==== Raw data
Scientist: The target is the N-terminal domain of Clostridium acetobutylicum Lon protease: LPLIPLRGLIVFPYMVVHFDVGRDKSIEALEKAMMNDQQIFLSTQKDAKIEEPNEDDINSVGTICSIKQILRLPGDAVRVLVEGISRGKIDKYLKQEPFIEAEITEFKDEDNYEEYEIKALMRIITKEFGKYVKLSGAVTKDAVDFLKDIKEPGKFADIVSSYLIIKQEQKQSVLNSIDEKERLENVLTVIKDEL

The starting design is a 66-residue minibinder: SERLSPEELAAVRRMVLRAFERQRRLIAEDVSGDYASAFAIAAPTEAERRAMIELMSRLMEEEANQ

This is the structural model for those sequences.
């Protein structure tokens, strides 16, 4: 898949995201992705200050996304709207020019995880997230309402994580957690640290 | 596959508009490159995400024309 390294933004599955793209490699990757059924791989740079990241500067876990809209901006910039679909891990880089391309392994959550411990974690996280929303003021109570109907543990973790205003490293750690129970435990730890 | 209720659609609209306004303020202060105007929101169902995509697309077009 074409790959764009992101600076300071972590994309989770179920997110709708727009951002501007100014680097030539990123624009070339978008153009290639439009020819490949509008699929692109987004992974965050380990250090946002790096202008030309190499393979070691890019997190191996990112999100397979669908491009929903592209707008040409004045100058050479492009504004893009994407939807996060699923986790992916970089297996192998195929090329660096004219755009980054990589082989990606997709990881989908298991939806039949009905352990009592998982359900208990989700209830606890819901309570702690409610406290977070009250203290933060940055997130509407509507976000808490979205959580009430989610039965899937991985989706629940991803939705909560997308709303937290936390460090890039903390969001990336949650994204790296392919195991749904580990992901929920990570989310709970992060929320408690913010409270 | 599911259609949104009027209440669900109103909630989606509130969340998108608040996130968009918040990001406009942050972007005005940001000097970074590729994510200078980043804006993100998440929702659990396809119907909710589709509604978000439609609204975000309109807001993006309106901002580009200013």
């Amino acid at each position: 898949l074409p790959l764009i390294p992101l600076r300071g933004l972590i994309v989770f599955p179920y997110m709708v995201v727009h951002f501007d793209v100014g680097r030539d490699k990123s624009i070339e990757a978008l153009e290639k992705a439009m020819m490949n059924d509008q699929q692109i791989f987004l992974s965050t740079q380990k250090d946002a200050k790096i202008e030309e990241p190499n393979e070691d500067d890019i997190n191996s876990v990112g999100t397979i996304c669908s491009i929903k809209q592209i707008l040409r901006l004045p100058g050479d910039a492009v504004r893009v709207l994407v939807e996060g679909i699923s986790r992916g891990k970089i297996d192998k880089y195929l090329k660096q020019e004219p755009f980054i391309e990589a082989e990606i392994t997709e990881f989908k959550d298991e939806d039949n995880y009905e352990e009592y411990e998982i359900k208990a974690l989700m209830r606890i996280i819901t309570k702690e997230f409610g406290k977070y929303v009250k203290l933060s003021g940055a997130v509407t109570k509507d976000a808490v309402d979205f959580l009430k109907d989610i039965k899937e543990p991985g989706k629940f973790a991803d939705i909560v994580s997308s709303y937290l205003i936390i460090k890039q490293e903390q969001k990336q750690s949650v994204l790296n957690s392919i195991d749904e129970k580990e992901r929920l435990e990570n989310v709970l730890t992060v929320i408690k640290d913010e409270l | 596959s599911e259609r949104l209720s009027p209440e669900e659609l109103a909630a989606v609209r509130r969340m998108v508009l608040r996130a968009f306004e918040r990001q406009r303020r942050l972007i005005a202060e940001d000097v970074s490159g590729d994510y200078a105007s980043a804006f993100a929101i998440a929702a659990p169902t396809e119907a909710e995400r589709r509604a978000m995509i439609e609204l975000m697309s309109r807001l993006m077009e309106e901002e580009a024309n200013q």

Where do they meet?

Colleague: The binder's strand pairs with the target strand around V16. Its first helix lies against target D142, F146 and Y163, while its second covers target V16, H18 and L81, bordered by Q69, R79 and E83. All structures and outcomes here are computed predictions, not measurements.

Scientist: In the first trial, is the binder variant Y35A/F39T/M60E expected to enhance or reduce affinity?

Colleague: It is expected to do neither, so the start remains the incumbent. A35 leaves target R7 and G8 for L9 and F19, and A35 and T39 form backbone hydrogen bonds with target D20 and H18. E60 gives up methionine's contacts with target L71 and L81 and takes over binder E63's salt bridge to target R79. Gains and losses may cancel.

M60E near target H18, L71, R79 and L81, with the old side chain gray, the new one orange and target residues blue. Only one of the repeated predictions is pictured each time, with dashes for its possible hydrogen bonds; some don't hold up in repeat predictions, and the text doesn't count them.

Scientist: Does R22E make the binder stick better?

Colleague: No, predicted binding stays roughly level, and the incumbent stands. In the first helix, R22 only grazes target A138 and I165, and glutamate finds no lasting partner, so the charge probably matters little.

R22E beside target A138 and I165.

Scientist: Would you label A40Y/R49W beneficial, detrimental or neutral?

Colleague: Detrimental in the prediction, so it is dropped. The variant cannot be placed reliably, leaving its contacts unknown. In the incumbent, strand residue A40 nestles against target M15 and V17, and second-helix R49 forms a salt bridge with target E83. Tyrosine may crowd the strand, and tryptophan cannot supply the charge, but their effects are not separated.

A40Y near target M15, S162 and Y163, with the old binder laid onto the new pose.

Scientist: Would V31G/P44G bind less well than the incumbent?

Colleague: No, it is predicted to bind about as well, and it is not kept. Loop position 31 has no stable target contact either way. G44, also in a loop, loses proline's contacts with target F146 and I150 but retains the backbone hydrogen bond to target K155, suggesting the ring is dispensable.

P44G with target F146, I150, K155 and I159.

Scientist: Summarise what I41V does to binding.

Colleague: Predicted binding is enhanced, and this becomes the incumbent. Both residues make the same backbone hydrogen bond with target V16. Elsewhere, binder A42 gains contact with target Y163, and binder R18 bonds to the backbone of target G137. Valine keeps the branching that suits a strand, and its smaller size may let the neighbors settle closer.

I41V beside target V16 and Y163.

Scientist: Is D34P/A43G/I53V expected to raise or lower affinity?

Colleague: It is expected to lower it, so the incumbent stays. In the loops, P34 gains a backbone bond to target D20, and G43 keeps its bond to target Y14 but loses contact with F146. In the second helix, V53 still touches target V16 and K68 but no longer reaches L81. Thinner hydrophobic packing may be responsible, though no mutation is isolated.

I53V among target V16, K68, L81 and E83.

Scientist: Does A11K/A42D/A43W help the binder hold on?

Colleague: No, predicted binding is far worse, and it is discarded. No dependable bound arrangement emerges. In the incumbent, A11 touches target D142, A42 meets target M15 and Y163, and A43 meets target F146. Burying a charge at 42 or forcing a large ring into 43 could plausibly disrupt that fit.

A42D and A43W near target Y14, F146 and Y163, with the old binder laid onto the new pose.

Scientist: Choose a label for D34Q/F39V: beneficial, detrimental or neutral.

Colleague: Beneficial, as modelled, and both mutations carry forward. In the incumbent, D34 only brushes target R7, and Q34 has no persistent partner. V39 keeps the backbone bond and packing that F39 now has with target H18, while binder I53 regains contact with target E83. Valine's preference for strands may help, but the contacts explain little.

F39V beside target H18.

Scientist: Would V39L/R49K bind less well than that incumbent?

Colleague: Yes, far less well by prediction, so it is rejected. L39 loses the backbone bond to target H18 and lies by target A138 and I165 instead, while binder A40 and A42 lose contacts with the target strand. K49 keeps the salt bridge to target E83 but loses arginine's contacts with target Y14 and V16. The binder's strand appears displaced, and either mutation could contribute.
========
* Task details:
Look in the material above for the line with "Colleague: It is expected to lower" and the line with "Scientist: Does A11K/A42D/A43W", and transcribe exactly those lines and all lines between them, nothing more.

* Output of the exercise:
Colleague: It is expected to lower it, so the incumbent stays. In the loops, P34 gains a backbone bond to target D20, and G43 keeps its bond to target Y14 but loses contact with F146. In the second helix, V53 still touches target V16 and K68 but no longer reaches L81. Thinner hydrophobic packing may be responsible, though no mutation is isolated.

I53V among target V16, K68, L81 and E83.

Scientist: Does A11K/A42D/A43W help the binder hold on?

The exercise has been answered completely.